What to do:
Read the lines of the data below and retrieve those with "Interviewer".

Available records:

···

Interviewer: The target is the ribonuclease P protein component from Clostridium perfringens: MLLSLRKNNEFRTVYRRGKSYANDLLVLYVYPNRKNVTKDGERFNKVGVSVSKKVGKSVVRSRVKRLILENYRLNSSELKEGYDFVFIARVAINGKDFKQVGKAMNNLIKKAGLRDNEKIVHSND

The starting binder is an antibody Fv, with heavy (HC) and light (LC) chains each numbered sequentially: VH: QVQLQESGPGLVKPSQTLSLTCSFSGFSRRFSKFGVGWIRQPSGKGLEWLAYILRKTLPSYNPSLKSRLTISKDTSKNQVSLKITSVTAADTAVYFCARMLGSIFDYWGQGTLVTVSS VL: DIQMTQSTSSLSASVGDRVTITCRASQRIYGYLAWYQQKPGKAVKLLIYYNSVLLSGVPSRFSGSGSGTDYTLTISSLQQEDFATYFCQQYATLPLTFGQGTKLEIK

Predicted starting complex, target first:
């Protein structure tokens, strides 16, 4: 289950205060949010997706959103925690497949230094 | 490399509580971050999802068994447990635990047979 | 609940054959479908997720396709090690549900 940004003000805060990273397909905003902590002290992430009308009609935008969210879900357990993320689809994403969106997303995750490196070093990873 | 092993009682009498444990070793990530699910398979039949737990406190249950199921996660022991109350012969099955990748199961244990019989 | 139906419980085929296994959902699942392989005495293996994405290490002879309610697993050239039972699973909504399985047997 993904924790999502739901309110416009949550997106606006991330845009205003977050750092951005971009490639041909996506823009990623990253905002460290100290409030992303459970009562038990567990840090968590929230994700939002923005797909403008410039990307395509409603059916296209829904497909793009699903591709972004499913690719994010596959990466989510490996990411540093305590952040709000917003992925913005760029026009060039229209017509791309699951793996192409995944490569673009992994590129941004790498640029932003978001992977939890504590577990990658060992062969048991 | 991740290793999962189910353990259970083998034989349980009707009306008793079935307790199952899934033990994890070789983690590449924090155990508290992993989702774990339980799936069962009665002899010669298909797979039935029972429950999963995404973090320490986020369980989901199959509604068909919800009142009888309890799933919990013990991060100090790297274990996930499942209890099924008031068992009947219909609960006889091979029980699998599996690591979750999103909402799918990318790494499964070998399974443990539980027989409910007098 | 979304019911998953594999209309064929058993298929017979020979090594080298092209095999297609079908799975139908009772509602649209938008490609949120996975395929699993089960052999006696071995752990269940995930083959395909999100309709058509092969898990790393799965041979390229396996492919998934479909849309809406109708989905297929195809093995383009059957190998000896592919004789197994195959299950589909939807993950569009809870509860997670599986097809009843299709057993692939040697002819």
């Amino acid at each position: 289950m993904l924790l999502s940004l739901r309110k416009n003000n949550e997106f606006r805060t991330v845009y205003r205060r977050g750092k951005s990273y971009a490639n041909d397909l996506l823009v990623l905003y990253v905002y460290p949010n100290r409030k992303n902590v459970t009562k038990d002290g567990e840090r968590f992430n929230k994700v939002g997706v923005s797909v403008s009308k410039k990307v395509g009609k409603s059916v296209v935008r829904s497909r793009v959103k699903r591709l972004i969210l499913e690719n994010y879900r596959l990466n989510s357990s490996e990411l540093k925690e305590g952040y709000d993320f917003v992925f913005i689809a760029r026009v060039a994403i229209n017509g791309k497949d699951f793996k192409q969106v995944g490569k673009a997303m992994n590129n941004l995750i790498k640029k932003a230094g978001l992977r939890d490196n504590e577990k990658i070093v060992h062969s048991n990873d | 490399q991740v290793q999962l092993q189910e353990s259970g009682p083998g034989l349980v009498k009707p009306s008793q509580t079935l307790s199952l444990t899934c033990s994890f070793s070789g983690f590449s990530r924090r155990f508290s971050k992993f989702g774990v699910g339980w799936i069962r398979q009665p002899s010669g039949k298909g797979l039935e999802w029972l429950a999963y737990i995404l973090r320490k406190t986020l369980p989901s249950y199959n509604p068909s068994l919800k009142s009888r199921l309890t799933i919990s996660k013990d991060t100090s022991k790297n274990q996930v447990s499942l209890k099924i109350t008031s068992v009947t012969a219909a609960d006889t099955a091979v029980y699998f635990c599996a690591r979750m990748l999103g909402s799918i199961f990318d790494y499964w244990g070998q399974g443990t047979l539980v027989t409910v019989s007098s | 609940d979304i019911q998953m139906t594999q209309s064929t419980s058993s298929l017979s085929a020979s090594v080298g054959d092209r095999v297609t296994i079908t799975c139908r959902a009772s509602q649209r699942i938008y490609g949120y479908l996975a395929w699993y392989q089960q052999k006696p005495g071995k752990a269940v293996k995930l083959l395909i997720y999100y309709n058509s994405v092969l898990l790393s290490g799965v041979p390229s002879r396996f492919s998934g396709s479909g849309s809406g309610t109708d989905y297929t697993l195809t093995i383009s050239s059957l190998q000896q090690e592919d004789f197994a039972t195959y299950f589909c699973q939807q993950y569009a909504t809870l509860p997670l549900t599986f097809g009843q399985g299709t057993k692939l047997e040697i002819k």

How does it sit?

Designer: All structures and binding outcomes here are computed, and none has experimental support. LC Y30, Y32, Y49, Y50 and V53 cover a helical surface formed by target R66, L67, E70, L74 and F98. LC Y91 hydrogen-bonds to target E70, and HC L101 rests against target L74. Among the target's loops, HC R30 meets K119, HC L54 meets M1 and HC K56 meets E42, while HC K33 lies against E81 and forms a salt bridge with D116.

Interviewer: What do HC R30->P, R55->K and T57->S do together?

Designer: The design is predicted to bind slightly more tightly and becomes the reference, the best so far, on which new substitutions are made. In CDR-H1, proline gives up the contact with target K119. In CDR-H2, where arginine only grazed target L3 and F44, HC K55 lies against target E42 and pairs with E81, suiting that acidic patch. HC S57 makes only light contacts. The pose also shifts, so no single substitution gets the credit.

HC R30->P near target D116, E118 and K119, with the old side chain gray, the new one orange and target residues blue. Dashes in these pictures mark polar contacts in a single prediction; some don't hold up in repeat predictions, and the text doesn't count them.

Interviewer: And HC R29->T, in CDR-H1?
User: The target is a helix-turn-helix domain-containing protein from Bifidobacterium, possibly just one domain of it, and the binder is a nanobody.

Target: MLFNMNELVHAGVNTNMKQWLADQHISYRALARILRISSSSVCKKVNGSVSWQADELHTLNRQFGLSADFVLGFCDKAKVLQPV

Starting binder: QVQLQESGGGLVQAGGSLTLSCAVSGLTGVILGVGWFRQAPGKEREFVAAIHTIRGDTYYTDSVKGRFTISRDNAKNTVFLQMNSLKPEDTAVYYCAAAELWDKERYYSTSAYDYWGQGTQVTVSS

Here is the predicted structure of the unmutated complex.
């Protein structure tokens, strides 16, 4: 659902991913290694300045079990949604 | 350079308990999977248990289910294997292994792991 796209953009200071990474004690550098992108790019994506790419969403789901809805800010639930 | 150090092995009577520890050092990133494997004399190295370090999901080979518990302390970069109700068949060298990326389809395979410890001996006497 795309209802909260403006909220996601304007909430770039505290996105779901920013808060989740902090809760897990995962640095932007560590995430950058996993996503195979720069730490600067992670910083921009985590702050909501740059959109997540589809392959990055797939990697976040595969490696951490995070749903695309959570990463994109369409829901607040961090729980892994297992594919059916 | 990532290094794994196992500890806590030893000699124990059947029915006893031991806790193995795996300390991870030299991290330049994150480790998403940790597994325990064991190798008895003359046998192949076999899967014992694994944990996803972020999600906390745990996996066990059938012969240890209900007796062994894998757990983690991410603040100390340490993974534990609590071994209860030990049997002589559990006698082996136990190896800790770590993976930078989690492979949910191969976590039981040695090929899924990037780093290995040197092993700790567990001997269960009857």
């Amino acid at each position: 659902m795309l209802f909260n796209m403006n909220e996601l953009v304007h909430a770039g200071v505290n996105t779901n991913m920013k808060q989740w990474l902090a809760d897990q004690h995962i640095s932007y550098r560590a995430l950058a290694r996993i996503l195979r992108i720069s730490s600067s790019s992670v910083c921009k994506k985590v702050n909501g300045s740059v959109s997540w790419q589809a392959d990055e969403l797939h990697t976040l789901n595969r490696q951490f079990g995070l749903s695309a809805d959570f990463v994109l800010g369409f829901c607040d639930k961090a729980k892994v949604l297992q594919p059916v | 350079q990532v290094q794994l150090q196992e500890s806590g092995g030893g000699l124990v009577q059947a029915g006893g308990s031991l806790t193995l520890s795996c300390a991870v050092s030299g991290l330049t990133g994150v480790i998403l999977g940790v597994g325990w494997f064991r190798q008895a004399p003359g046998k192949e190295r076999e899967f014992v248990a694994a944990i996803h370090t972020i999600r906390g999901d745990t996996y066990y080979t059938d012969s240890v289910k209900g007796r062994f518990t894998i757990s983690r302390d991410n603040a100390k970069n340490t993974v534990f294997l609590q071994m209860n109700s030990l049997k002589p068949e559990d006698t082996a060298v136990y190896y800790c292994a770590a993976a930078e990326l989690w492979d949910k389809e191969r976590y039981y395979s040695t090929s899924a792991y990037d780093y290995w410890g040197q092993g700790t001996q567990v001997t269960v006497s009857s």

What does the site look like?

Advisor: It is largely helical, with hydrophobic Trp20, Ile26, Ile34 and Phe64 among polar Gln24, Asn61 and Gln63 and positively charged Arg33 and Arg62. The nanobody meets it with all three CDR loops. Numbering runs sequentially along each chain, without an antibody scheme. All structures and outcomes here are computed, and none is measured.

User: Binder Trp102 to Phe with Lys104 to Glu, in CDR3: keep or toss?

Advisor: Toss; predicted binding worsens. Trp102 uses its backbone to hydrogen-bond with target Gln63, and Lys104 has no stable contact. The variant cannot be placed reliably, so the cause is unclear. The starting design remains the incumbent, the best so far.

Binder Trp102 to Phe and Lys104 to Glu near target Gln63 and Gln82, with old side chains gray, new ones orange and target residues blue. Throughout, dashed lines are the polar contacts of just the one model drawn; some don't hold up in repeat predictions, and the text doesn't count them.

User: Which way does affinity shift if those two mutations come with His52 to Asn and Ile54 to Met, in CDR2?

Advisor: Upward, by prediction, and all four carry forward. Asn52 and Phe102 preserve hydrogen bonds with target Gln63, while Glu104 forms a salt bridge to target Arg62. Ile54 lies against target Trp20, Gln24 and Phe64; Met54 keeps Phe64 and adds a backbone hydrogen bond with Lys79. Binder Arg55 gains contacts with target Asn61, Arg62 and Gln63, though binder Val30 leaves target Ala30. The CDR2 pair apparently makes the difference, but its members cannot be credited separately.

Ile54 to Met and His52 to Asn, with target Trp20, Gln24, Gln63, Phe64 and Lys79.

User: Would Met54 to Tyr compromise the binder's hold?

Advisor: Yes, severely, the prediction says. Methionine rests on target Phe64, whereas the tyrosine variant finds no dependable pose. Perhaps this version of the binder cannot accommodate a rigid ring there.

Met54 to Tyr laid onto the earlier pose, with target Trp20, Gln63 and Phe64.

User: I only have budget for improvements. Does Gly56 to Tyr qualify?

···

Solution for this problem:
Interviewer: The target is the ribonuclease P protein component from Clostridium perfringens: MLLSLRKNNEFRTVYRRGKSYANDLLVLYVYPNRKNVTKDGERFNKVGVSVSKKVGKSVVRSRVKRLILENYRLNSSELKEGYDFVFIARVAINGKDFKQVGKAMNNLIKKAGLRDNEKIVHSND
Interviewer: What do HC R30->P, R55->K and T57->S do together?
Interviewer: And HC R29->T, in CDR-H1?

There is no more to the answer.